Given records section start

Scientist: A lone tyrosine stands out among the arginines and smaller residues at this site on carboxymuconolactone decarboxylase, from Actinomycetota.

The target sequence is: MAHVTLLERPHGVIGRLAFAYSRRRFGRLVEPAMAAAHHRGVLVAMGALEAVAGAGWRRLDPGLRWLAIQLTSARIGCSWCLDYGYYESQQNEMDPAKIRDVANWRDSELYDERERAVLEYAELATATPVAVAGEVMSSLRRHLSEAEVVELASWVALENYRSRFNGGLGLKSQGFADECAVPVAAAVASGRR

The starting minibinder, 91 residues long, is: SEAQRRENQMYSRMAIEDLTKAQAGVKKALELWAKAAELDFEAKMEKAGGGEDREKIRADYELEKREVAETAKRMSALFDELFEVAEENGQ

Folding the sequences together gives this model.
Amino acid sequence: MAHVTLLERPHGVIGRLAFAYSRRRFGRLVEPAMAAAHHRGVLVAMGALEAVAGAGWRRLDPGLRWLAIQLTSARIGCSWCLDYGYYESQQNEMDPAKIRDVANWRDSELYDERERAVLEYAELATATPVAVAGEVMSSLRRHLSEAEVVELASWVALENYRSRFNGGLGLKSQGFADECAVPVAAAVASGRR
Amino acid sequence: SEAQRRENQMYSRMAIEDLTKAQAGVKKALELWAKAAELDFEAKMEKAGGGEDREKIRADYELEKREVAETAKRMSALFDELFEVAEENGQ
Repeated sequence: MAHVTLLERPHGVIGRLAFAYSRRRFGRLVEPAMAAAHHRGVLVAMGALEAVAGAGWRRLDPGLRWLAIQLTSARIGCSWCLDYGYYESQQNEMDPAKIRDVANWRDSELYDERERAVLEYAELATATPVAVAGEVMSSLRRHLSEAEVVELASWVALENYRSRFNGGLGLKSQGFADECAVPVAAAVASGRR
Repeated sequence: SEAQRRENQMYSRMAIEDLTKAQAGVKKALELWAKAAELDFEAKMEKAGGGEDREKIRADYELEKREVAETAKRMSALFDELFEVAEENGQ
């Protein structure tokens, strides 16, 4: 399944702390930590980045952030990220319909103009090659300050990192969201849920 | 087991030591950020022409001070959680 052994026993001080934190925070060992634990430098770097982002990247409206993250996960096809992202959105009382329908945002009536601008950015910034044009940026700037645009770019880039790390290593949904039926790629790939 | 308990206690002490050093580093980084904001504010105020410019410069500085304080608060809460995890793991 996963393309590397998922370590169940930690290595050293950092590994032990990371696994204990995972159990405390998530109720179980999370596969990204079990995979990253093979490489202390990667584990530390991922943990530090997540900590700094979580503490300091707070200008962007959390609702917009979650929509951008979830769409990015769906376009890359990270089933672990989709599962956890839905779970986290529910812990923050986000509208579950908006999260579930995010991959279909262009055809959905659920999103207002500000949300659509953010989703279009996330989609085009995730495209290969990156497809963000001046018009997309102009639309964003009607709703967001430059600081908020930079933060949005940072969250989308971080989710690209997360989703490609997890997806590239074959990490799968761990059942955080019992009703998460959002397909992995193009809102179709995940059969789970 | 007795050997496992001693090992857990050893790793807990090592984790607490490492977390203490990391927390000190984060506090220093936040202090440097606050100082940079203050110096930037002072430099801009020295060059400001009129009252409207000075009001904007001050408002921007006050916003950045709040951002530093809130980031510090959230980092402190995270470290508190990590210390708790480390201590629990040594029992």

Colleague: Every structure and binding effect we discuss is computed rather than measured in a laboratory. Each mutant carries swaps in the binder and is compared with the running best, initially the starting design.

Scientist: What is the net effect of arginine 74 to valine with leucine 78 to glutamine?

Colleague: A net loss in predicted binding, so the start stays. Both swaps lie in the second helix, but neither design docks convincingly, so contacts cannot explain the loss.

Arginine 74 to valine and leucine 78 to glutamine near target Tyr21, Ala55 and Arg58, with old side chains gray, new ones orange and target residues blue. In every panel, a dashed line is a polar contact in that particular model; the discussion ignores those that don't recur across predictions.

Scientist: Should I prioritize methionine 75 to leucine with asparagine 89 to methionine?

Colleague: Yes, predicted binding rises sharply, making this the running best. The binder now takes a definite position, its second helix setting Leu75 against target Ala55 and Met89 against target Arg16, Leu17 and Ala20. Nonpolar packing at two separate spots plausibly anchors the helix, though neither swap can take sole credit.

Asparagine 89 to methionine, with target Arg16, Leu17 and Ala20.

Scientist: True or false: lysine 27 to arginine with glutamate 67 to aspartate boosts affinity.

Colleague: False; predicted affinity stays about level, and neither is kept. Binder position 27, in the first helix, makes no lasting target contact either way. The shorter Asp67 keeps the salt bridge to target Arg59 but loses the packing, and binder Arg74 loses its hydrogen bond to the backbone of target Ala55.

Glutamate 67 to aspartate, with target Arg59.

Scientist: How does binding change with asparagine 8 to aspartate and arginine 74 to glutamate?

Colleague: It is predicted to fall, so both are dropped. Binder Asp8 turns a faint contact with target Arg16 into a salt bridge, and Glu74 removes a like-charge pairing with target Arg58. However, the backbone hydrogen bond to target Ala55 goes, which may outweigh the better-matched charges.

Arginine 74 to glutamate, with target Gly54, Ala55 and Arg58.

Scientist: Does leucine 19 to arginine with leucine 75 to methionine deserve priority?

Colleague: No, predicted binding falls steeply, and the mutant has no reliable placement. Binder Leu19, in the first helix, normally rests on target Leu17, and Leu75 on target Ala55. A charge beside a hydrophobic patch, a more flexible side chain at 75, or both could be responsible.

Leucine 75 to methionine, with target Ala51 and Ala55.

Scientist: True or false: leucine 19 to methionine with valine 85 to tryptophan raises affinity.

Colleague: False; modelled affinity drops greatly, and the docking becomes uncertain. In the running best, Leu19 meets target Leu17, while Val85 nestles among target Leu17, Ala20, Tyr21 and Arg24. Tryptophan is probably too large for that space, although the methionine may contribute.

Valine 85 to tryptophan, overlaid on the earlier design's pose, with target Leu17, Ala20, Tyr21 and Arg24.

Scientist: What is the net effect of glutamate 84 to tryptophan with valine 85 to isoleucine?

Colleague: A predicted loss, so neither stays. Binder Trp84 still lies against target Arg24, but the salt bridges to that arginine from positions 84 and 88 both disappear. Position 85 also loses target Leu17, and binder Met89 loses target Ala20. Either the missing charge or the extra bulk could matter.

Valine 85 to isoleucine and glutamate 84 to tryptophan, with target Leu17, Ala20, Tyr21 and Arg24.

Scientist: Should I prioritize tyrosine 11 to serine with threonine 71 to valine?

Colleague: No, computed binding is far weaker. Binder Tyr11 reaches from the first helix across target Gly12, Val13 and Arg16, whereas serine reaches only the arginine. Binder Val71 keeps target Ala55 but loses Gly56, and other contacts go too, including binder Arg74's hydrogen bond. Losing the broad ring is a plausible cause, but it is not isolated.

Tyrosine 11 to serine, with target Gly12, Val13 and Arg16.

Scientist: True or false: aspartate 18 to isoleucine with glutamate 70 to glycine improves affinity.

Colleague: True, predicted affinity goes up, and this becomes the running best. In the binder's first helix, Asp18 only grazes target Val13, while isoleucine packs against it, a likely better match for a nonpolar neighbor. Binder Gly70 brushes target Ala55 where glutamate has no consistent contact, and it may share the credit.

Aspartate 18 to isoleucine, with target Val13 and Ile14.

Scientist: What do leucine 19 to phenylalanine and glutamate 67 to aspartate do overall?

Given records section end
Given records section start

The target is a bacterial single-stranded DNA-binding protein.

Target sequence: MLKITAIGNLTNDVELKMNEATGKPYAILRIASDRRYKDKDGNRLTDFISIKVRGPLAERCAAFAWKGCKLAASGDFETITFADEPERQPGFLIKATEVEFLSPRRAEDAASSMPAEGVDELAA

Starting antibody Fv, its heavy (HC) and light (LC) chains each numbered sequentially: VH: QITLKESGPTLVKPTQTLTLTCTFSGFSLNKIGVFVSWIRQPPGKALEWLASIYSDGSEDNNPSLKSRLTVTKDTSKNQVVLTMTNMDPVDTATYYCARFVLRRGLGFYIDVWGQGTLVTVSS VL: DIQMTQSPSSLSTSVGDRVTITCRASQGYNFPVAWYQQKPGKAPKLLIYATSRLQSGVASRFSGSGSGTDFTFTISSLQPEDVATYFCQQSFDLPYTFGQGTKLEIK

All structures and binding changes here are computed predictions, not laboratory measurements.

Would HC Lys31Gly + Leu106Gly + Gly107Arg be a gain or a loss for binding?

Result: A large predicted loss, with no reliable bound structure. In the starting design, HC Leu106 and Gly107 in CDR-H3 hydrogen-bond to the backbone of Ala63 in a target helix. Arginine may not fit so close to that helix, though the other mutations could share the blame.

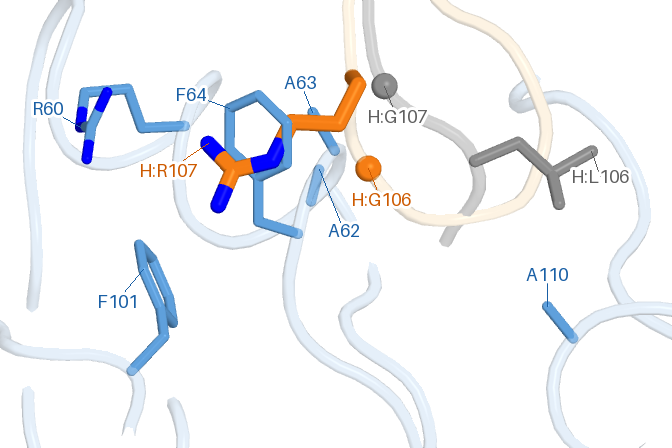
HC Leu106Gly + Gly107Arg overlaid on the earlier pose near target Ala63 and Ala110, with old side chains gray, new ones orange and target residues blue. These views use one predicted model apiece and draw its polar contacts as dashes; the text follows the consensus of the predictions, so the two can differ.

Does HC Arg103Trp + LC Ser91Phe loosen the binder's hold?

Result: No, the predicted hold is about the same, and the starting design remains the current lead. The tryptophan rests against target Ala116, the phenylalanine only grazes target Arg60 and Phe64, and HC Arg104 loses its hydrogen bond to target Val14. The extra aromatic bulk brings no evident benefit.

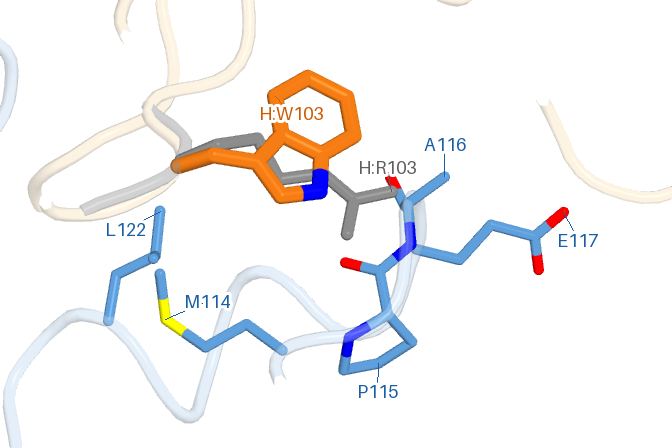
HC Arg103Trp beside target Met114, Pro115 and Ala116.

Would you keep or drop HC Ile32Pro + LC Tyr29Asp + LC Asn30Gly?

Given records section end

* _Task brief_
Only the lines above starting at the one containing "Colleague: Yes, predicted" and ending at the one containing "Asparagine 89 to methionine, with", both included, are to be returned, exactly as they read.

* _Written answer_
Colleague: Yes, predicted binding rises sharply, making this the running best. The binder now takes a definite position, its second helix setting Leu75 against target Ala55 and Met89 against target Arg16, Leu17 and Ala20. Nonpolar packing at two separate spots plausibly anchors the helix, though neither swap can take sole credit.

Asparagine 89 to methionine, with target Arg16, Leu17 and Ala20.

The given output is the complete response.